Exercise details – When you reach the line that holds "I12→T with target T80, V98 and F113.", start copying exactly and keep going through the final line of the data, leaving out pictures.

++++ Material for this task ++++

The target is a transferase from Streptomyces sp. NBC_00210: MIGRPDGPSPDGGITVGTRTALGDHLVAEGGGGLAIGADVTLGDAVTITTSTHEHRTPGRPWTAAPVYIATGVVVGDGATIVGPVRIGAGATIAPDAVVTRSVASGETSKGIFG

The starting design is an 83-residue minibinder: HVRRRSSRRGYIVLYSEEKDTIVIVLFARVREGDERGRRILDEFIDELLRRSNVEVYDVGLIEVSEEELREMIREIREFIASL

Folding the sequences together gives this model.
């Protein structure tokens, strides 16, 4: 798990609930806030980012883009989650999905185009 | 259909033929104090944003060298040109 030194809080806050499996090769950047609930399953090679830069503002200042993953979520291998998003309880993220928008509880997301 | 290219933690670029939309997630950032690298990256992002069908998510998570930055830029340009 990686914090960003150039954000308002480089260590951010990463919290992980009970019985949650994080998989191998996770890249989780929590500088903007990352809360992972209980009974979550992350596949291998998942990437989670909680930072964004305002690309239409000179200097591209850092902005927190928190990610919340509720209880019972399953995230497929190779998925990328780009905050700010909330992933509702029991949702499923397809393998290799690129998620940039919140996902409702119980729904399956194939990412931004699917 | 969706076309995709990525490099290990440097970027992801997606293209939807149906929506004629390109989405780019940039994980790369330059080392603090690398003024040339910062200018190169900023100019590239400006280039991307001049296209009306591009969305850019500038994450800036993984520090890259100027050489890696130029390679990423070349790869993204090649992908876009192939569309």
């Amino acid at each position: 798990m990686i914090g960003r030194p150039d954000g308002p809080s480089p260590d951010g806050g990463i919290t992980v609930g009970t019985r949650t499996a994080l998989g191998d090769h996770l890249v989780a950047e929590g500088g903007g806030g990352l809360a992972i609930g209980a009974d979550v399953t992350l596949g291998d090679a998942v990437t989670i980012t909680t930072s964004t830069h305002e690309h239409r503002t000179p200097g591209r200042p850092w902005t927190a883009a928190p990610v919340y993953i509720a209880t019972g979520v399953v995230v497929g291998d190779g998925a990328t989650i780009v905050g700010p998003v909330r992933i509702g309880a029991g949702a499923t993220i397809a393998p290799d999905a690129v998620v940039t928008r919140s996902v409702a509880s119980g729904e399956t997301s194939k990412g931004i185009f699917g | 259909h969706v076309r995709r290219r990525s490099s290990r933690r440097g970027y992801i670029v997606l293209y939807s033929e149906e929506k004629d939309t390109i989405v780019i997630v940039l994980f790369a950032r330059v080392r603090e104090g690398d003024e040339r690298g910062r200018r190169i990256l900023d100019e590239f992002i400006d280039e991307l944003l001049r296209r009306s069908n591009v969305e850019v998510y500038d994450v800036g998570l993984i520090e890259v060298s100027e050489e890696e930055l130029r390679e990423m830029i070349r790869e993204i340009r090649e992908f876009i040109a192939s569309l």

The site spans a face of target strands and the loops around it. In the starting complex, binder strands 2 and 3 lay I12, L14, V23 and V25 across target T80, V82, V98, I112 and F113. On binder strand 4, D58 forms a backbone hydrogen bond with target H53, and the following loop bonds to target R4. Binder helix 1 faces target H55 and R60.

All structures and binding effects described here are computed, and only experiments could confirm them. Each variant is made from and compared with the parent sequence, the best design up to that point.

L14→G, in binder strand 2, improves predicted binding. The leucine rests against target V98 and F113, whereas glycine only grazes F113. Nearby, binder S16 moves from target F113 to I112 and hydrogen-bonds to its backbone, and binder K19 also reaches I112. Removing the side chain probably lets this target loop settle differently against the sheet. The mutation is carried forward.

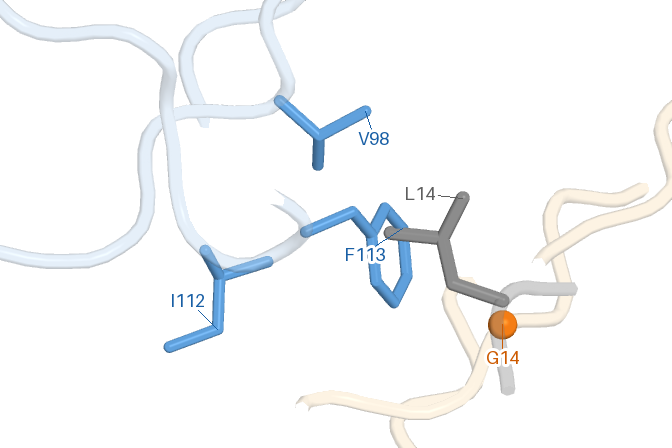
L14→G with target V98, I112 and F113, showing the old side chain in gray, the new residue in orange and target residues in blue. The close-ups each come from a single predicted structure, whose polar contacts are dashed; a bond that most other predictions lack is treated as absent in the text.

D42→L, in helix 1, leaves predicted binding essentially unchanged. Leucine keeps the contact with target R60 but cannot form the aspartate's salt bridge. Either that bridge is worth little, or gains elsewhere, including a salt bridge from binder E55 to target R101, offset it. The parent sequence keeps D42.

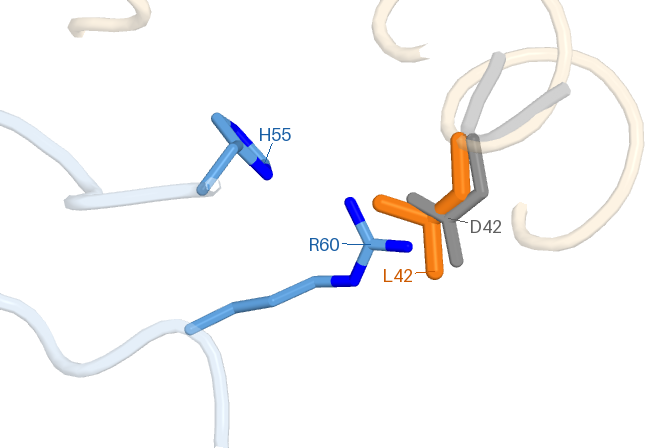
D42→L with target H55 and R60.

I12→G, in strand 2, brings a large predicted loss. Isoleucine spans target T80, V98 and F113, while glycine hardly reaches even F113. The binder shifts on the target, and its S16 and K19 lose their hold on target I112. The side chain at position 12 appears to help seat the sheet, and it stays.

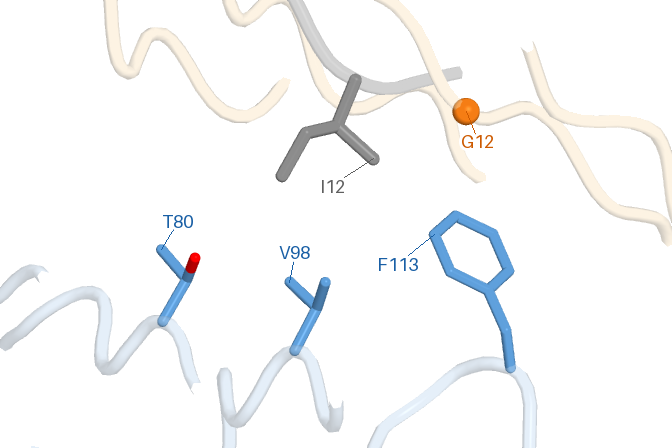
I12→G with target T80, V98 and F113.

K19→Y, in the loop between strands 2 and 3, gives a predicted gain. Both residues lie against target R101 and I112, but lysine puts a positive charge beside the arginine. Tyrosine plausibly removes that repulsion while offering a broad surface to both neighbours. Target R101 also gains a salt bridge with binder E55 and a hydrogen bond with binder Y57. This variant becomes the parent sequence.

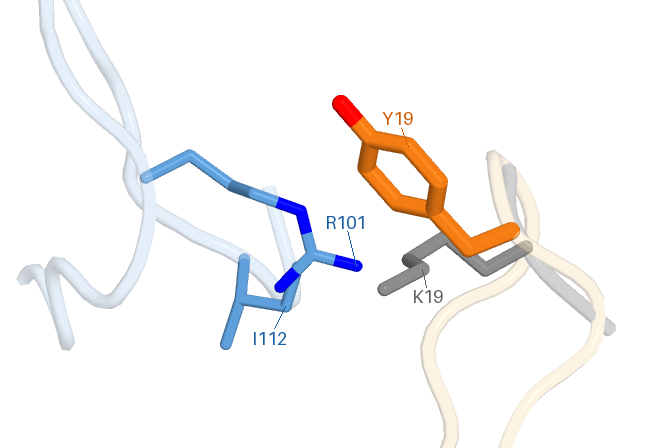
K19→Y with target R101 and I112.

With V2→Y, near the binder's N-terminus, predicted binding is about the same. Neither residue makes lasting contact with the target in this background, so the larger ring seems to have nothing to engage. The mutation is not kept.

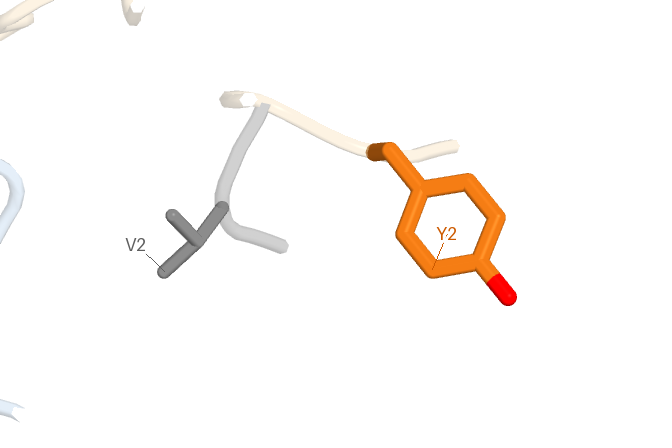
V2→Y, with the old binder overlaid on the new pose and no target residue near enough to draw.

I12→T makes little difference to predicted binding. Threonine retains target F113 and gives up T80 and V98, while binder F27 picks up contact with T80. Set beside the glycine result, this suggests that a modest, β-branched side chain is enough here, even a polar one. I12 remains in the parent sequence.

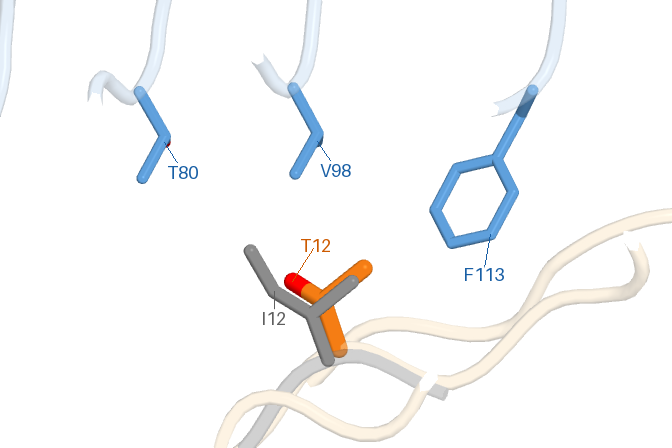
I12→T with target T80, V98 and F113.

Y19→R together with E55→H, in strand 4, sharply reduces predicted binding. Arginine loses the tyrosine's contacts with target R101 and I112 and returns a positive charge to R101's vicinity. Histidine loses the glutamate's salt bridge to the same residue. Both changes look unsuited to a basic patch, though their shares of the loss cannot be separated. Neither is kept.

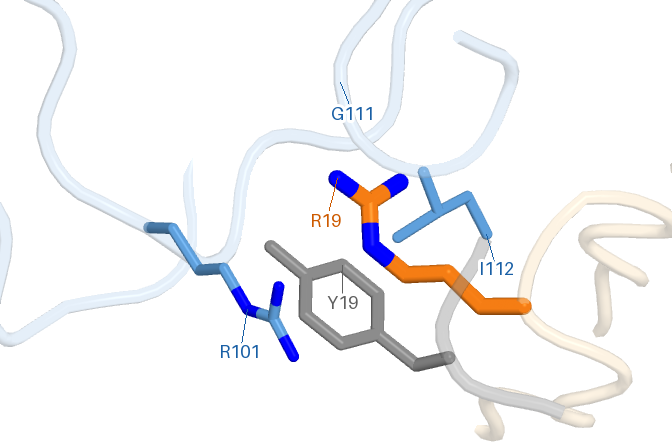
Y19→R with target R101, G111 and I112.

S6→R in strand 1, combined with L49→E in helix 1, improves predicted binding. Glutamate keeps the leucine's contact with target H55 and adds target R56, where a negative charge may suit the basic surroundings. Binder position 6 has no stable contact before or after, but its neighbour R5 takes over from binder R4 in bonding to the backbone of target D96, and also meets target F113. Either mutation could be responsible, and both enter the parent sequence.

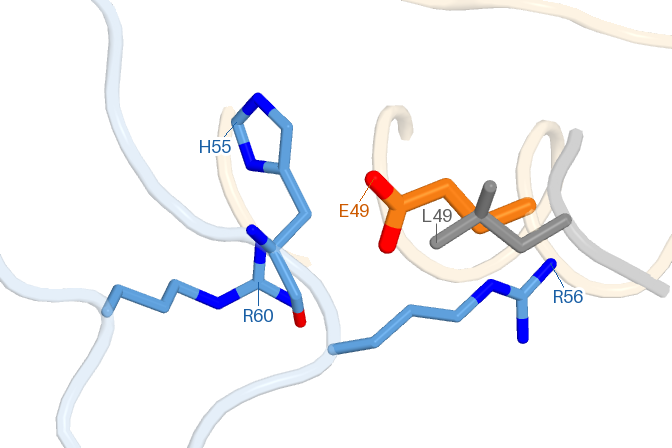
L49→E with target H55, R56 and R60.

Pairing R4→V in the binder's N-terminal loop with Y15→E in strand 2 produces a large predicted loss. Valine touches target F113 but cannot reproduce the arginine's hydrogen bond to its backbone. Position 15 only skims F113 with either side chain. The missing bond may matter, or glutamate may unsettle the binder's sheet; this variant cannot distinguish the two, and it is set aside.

++++

Written reply –
I12→T with target T80, V98 and F113.

Y19→R together with E55→H, in strand 4, sharply reduces predicted binding. Arginine loses the tyrosine's contacts with target R101 and I112 and returns a positive charge to R101's vicinity. Histidine loses the glutamate's salt bridge to the same residue. Both changes look unsuited to a basic patch, though their shares of the loss cannot be separated. Neither is kept.

Y19→R with target R101, G111 and I112.

S6→R in strand 1, combined with L49→E in helix 1, improves predicted binding. Glutamate keeps the leucine's contact with target H55 and adds target R56, where a negative charge may suit the basic surroundings. Binder position 6 has no stable contact before or after, but its neighbour R5 takes over from binder R4 in bonding to the backbone of target D96, and also meets target F113. Either mutation could be responsible, and both enter the parent sequence.

L49→E with target H55, R56 and R60.

Pairing R4→V in the binder's N-terminal loop with Y15→E in strand 2 produces a large predicted loss. Valine touches target F113 but cannot reproduce the arginine's hydrogen bond to its backbone. Position 15 only skims F113 with either side chain. The missing bond may matter, or glutamate may unsettle the binder's sheet; this variant cannot distinguish the two, and it is set aside.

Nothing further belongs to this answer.